Certainly, one of them is quite clearly male. We’re told he’s named Cleopas, and he seems to be doing most of the talking. The other disciple remains unnamed throughout the encounter, and, though he or she may have spoken at some point, the narrative uses a plural verb, “they said,” to describe it; that is to say, it only describes the second disciple speaking with Cleopas together, so we don't have any specific personal pronouns we can use to determine his or her gender. 


All we know that he or she was traveling with someone named Cleopas, and they apparently lived together; at least, they’re staying at the same house when they arrive at Emmaus.

This details stands out pretty markedly when you go looking elsewhere in the New Testament for evidence of who this Cleopas might have been, and who might have been living with him in Emmaus.

In John 19:25, we’re told that when Jesus was crucified, a woman named Mary, was standing at his cross, along with Jesus’s mother, Jesus’s aunt, and Mary Magdalene. This fourth woman, we’re told, was “Mary the wife of Clopas.”

Could that Mary, the wife of a man named Clopas, be the same disciple in Luke 24:13, walking along the road with a man named Cleopas? 

Before you answer, I should point out that: (a) both names are a variation on the Greek name Cleopater; (b) some ancient manuscripts spell the name in John 19:25 as Cleophas; and (c) at least some Christian traditions hold that they are the same person.
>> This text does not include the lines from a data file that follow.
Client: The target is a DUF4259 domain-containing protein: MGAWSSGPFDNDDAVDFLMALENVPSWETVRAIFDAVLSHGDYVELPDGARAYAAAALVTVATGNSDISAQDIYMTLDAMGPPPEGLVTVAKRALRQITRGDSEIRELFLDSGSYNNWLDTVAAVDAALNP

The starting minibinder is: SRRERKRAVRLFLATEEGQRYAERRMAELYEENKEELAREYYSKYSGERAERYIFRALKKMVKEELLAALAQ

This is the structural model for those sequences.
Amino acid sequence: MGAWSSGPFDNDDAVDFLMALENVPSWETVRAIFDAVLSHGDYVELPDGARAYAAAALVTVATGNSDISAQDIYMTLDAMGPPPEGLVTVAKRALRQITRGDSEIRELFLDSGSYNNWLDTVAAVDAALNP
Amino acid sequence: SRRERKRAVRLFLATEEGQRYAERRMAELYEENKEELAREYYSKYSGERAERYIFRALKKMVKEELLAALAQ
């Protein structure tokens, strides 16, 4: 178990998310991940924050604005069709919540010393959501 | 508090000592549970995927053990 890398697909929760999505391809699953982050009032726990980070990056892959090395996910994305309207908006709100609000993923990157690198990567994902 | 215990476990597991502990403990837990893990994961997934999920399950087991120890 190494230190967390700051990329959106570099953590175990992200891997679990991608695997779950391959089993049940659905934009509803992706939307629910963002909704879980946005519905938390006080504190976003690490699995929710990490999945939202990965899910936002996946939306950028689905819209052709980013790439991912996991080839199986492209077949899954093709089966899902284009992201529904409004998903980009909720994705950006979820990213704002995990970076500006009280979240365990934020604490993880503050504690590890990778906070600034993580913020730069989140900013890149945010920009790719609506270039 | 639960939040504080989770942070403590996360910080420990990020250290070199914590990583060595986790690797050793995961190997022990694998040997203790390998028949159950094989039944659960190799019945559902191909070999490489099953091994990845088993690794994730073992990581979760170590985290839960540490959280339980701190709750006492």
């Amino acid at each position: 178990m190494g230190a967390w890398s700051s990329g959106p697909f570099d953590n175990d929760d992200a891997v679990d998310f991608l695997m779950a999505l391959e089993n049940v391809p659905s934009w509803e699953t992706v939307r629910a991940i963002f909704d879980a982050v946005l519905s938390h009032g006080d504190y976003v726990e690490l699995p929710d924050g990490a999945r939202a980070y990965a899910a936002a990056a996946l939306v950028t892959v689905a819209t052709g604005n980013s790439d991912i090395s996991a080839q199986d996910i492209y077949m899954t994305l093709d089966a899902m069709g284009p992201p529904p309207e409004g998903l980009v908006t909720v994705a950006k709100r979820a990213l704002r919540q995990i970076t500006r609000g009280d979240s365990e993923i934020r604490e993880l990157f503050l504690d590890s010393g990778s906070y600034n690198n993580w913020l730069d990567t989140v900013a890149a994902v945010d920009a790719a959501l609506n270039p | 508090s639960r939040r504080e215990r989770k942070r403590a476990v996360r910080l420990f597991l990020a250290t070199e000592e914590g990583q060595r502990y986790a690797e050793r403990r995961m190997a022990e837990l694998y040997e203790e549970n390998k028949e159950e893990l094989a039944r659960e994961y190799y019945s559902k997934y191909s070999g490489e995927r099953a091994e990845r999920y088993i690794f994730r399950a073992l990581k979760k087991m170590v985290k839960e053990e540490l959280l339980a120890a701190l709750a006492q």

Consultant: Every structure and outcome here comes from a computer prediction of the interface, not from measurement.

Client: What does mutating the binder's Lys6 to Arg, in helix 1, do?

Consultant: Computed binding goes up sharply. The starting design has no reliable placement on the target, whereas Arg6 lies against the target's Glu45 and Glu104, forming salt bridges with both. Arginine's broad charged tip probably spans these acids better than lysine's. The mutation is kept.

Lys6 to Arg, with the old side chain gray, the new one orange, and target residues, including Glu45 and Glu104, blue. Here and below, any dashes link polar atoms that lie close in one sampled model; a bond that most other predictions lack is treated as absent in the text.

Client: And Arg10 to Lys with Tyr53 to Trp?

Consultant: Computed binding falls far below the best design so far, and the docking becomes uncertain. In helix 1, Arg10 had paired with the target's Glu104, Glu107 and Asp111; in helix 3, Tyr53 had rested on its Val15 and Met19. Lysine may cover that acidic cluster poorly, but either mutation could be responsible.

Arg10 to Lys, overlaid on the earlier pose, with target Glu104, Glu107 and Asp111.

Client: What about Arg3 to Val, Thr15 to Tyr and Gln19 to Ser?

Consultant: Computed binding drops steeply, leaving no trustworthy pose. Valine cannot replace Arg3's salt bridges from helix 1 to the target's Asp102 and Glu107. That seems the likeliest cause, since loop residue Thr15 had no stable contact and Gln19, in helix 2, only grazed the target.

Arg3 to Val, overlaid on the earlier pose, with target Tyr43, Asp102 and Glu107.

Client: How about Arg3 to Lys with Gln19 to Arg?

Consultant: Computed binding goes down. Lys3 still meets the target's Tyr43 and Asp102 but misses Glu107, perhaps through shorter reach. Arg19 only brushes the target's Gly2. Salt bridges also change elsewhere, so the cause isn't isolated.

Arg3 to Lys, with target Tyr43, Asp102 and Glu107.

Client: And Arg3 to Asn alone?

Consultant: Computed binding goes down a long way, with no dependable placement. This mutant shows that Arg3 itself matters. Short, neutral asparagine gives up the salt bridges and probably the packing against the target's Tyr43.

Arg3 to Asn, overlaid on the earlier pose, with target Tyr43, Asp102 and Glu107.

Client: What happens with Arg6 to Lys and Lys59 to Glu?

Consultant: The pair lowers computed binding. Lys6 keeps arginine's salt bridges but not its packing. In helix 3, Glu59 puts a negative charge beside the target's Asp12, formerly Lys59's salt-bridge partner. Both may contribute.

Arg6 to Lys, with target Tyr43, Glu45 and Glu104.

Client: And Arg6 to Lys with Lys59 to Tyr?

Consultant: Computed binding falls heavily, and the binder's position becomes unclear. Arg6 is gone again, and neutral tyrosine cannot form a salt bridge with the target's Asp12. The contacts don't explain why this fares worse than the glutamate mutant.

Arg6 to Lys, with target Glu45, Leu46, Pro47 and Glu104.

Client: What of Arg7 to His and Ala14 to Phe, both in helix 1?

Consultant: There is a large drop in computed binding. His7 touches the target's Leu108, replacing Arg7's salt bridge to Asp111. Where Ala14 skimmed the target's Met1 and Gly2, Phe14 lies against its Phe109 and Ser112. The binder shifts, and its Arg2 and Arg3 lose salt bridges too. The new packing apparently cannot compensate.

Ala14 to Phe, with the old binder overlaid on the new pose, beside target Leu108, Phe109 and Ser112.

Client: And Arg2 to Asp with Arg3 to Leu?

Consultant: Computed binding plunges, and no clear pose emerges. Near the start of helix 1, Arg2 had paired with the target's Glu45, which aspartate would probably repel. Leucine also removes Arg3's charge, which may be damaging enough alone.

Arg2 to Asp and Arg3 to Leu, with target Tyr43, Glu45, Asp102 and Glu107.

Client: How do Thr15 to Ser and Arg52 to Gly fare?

Of course, if the Cleopas that Jesus met on the road to Emmaus really was the same Clopas mentioned in John 19:25, whose wife was standing at the cross when the Lord died, then it doesn’t take much to connect the dots. It’s very likely, and certainly not impossible, that the second disciple on the road to Emmaus was a woman, Clopas’s wife, herself a devoted follower of Jesus Christ.

Even if these exegetical arguments don’t satisfy, it does raise some crucial questions: why do we always assume that the unnamed disciple in the story was male, when there’s nothing in the text itself to justify that assumption?

And what does it say about us and our biases when reading Scripture, our tendency to project onto the text what we assume is there, instead of opening ourselves to see what’s really there?

And what else might we be missing in our reading of the Scripture—who else might we be excluding from the story—because our cultural biases, our complacency with tradition, and/or our spiritual prejudices have blinded us to their presence?